The five-year project is in collaboration with three other universities.

UNC Charlotte engineering professor BadrulChowdhury says his students need to deal with coming changes in the energy industry like rooftop solar power, fuel-cell based power plants, electric vehicles and energy storage.

"The Department of Energy is concerned that the expertise at the utility level in dealing with all these new technologies might be lacking," Chowdhury says. "So they would like universities to perhaps do the training for either the existing engineers or the new incoming engineers who are going to be well prepared to face the new technology challenges in the next five to ten years."  

UNC Charlotte is receiving $760,450 through a Department of Energy grant to update its classes and offer new short courses and graduate certificates for college students, practicing engineers and in some cases high school students.  

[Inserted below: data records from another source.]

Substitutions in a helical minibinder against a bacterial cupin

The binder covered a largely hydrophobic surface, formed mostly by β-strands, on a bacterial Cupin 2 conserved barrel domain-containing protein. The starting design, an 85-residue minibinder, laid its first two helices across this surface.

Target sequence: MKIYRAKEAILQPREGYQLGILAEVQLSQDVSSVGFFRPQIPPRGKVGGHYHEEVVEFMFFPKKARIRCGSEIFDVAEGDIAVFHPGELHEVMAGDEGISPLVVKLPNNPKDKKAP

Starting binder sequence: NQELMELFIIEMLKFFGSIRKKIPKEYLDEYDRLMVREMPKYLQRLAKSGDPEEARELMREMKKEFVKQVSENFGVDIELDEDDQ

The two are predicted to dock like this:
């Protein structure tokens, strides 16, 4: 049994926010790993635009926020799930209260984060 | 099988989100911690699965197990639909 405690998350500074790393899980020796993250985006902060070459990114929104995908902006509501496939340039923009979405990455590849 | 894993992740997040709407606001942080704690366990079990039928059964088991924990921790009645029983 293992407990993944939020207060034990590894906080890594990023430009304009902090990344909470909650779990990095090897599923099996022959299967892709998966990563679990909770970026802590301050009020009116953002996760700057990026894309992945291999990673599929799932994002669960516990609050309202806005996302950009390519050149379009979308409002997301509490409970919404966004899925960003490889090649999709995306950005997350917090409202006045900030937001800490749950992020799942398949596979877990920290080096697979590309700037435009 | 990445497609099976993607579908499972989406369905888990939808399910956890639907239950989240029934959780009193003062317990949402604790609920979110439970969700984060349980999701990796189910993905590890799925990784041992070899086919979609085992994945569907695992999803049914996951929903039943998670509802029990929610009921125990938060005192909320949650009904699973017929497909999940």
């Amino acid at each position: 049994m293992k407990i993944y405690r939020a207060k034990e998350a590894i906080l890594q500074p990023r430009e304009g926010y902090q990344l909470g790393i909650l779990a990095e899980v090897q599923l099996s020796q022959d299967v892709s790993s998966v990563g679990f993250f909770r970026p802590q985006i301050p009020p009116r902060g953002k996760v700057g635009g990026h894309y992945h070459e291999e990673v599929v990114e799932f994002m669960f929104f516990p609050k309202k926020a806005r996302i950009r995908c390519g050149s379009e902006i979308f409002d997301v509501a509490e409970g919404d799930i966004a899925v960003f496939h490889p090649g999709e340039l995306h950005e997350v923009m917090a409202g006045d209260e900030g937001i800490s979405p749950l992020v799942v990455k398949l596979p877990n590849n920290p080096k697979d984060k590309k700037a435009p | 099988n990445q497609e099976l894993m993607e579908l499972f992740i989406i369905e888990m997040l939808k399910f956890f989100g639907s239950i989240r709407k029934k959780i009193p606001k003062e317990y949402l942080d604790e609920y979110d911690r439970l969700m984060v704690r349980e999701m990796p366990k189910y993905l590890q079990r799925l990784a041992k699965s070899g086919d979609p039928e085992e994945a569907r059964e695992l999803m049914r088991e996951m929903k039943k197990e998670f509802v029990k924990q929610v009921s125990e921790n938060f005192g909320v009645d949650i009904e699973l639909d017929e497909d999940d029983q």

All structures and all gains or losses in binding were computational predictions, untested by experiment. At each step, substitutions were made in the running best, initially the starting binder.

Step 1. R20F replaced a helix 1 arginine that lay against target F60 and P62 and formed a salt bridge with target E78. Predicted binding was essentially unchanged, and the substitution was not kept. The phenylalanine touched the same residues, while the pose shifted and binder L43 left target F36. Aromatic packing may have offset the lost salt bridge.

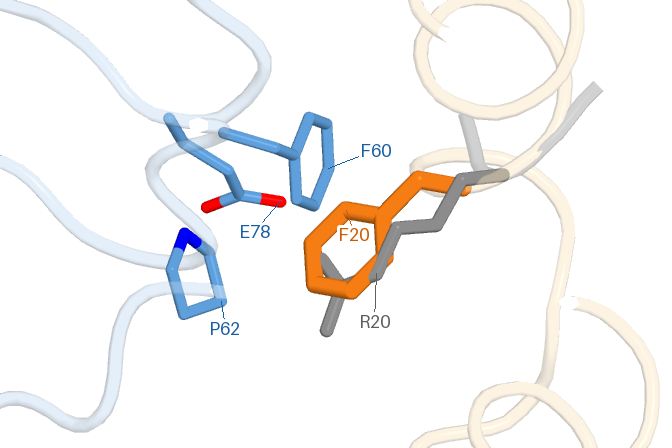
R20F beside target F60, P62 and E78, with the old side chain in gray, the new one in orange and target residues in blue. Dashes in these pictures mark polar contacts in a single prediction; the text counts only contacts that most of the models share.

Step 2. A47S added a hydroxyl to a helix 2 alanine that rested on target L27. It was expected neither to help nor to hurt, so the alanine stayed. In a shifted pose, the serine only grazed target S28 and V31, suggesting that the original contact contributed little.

The Electric Power Research Institute, which includes 225 utility companies as its members that fund industry research, is coordinating the grant. The grant also involves Georgia Tech, Clarkson University, the University of Puerto Rico at Mayaguez and a dozen utility companies, including Duke Energy.

Stephen Coley of the Electric Power Research Institute says the goal is to have a team approach in developing research and teaching methods.

"The number that is thrown around a lot is that 50 percent of the existing electric utility industry workforce is going to be retiring in the next five years and so the need for new power engineers is very critical and the need for them to know this type of new information in regards to distributed generation is also going to be a big requirement in the future," Coley says. 

UNC Charlotte hopes to begin offering some new classes in the fall.